ASSIGNMENT — Every line with the string "acid" should be copied from the data.

Records drawn from a dataset:
---
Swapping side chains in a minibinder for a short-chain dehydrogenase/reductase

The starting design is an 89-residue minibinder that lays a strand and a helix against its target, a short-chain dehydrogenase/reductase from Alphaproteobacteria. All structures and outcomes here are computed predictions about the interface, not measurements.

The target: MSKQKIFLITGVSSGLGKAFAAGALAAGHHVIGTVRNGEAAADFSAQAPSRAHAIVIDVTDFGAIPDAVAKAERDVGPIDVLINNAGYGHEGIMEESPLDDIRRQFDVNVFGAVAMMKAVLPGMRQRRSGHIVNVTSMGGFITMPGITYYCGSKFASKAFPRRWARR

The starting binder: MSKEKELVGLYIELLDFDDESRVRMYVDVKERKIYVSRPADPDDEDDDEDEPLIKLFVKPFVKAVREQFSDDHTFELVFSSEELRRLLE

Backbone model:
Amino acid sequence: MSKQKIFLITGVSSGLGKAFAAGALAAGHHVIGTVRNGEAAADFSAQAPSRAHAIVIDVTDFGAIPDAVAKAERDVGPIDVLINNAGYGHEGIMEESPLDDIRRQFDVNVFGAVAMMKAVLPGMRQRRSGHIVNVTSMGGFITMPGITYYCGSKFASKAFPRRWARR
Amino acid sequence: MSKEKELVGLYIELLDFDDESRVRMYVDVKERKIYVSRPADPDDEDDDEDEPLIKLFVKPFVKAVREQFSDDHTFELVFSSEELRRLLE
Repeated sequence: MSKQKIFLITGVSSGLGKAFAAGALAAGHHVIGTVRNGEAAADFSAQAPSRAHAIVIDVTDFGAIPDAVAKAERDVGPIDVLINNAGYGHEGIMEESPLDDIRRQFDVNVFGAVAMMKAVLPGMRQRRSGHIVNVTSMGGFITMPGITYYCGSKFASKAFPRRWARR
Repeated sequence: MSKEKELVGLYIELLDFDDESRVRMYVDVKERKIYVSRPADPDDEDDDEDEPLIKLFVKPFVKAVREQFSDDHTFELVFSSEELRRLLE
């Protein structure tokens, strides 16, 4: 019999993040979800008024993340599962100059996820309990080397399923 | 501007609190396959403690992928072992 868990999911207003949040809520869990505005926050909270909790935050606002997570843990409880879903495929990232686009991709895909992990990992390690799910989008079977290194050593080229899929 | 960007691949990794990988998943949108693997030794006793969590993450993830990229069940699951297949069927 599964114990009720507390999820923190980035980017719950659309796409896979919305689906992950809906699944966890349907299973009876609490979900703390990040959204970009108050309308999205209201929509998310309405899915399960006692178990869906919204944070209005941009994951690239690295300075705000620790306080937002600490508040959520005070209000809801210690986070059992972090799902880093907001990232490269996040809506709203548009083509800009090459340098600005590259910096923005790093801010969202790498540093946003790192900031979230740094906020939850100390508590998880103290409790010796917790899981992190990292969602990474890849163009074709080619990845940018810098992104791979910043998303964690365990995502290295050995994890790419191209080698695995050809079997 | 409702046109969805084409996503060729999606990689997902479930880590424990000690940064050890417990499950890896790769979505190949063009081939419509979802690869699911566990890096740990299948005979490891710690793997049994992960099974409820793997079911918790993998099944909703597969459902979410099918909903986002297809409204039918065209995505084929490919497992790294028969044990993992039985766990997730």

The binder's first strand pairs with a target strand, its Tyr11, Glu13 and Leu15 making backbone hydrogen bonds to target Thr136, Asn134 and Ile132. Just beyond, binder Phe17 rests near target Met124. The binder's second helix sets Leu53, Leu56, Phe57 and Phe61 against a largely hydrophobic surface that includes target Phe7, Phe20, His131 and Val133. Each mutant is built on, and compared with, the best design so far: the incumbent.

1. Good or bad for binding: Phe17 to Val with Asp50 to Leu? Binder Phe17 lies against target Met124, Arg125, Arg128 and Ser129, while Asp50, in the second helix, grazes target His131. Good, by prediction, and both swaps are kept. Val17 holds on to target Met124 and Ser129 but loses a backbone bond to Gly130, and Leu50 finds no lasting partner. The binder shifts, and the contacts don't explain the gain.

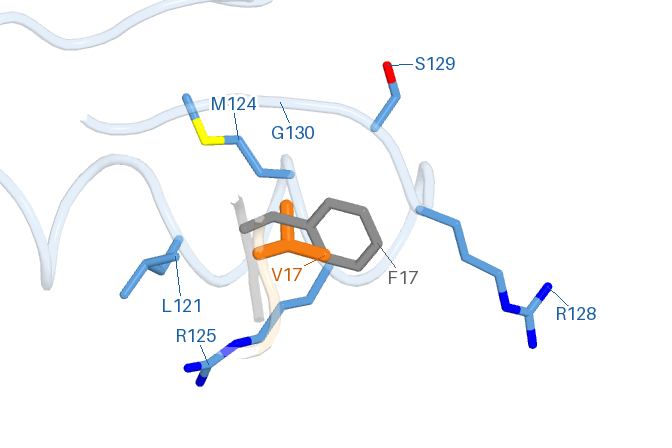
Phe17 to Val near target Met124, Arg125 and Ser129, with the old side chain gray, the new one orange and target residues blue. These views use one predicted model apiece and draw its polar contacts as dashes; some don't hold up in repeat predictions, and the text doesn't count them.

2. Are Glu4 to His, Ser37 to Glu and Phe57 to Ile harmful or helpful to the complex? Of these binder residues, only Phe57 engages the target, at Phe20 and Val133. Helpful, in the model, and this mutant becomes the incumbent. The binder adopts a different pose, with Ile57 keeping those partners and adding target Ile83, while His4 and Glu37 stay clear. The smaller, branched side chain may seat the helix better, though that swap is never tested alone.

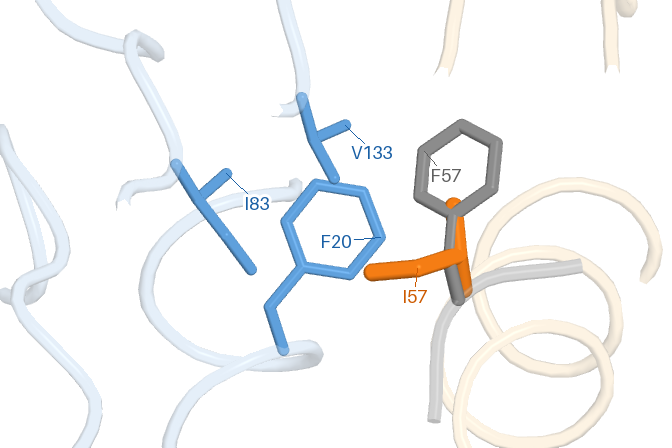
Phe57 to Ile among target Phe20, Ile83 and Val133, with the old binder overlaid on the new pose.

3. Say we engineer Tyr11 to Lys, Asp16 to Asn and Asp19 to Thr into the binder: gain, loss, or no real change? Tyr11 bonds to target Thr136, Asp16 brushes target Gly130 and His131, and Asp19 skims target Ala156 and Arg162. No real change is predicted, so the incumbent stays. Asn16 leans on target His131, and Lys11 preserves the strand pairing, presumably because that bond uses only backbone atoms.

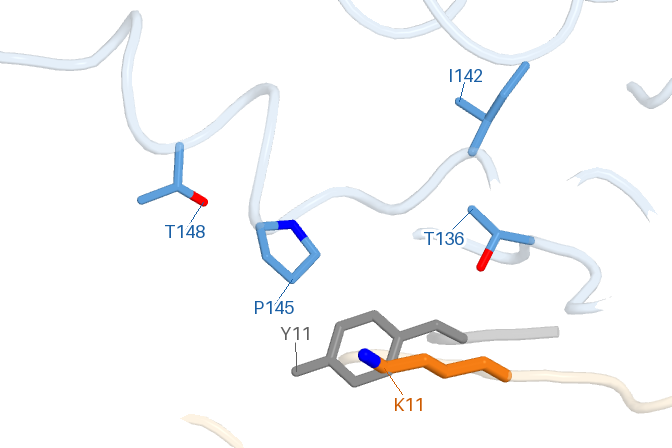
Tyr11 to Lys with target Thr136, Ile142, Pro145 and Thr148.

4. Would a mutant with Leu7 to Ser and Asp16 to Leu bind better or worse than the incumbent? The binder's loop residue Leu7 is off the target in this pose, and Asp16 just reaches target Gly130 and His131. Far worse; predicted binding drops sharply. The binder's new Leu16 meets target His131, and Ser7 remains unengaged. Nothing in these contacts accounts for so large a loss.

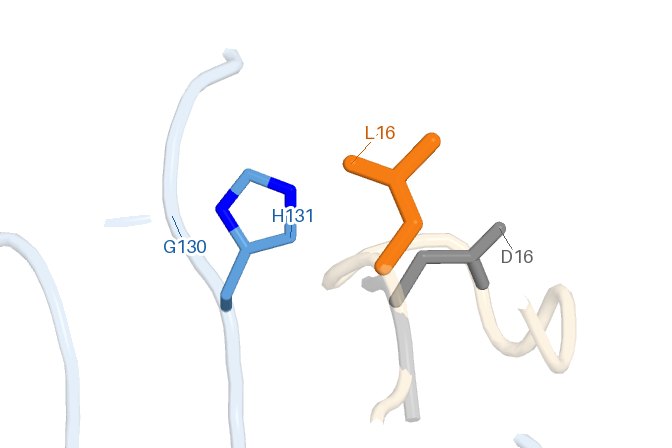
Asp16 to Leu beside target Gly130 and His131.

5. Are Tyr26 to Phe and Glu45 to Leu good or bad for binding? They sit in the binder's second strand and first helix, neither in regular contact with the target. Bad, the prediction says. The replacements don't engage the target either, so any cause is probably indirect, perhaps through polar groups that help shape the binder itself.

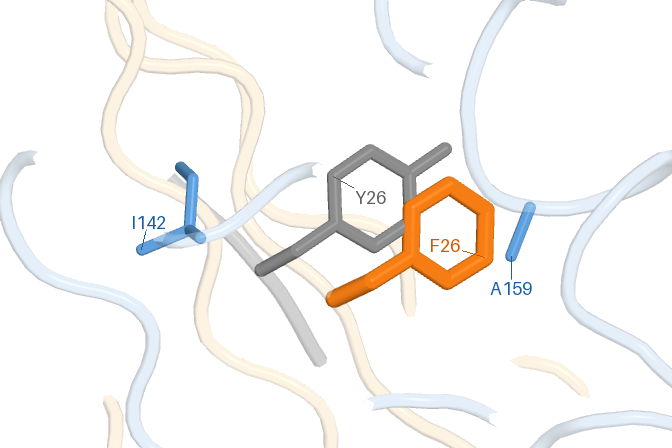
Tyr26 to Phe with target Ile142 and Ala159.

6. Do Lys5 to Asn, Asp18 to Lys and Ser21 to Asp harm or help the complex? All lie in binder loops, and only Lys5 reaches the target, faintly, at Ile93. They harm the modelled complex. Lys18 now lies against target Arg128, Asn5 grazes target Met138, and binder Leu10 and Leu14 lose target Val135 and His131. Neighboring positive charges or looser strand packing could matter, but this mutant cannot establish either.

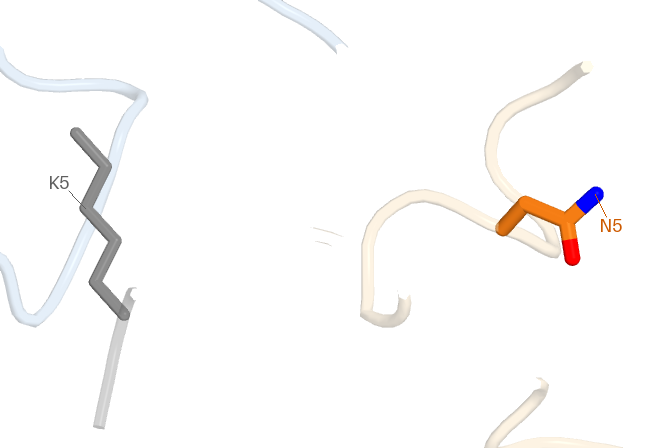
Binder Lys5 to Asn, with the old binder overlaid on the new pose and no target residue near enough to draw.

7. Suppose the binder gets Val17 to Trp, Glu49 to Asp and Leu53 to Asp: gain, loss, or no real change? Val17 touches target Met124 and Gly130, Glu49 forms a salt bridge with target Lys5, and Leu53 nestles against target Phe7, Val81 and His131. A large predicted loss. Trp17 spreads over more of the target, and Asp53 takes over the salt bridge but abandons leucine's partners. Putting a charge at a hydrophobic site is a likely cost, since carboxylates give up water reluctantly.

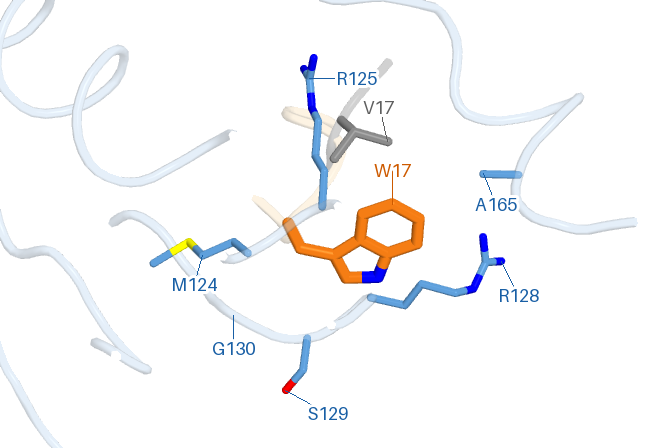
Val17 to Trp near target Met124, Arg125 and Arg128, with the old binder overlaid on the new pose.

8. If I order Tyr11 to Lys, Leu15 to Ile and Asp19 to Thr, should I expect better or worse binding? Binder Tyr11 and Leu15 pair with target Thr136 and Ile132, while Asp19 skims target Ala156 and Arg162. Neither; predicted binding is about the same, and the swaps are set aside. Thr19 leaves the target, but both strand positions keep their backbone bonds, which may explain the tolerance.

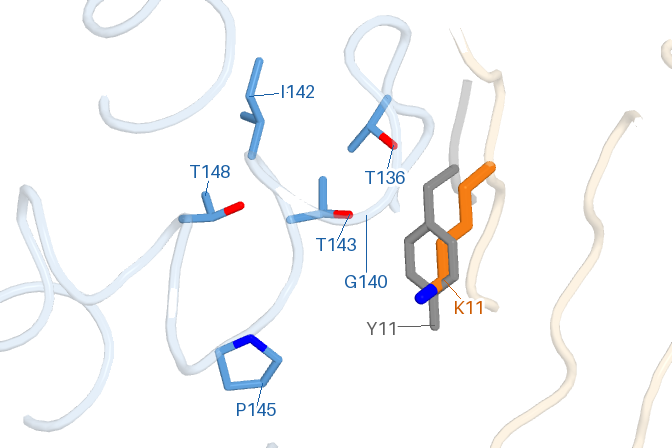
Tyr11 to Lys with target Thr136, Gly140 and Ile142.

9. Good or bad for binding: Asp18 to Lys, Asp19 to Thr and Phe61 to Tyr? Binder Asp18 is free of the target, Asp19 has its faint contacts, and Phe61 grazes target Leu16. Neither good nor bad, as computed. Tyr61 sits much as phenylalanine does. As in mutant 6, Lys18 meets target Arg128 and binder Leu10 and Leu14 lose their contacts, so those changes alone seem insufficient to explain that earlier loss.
---
EXERCISE RESULT —
Amino acid sequence: MSKQKIFLITGVSSGLGKAFAAGALAAGHHVIGTVRNGEAAADFSAQAPSRAHAIVIDVTDFGAIPDAVAKAERDVGPIDVLINNAGYGHEGIMEESPLDDIRRQFDVNVFGAVAMMKAVLPGMRQRRSGHIVNVTSMGGFITMPGITYYCGSKFASKAFPRRWARR
Amino acid sequence: MSKEKELVGLYIELLDFDDESRVRMYVDVKERKIYVSRPADPDDEDDDEDEPLIKLFVKPFVKAVREQFSDDHTFELVFSSEELRRLLE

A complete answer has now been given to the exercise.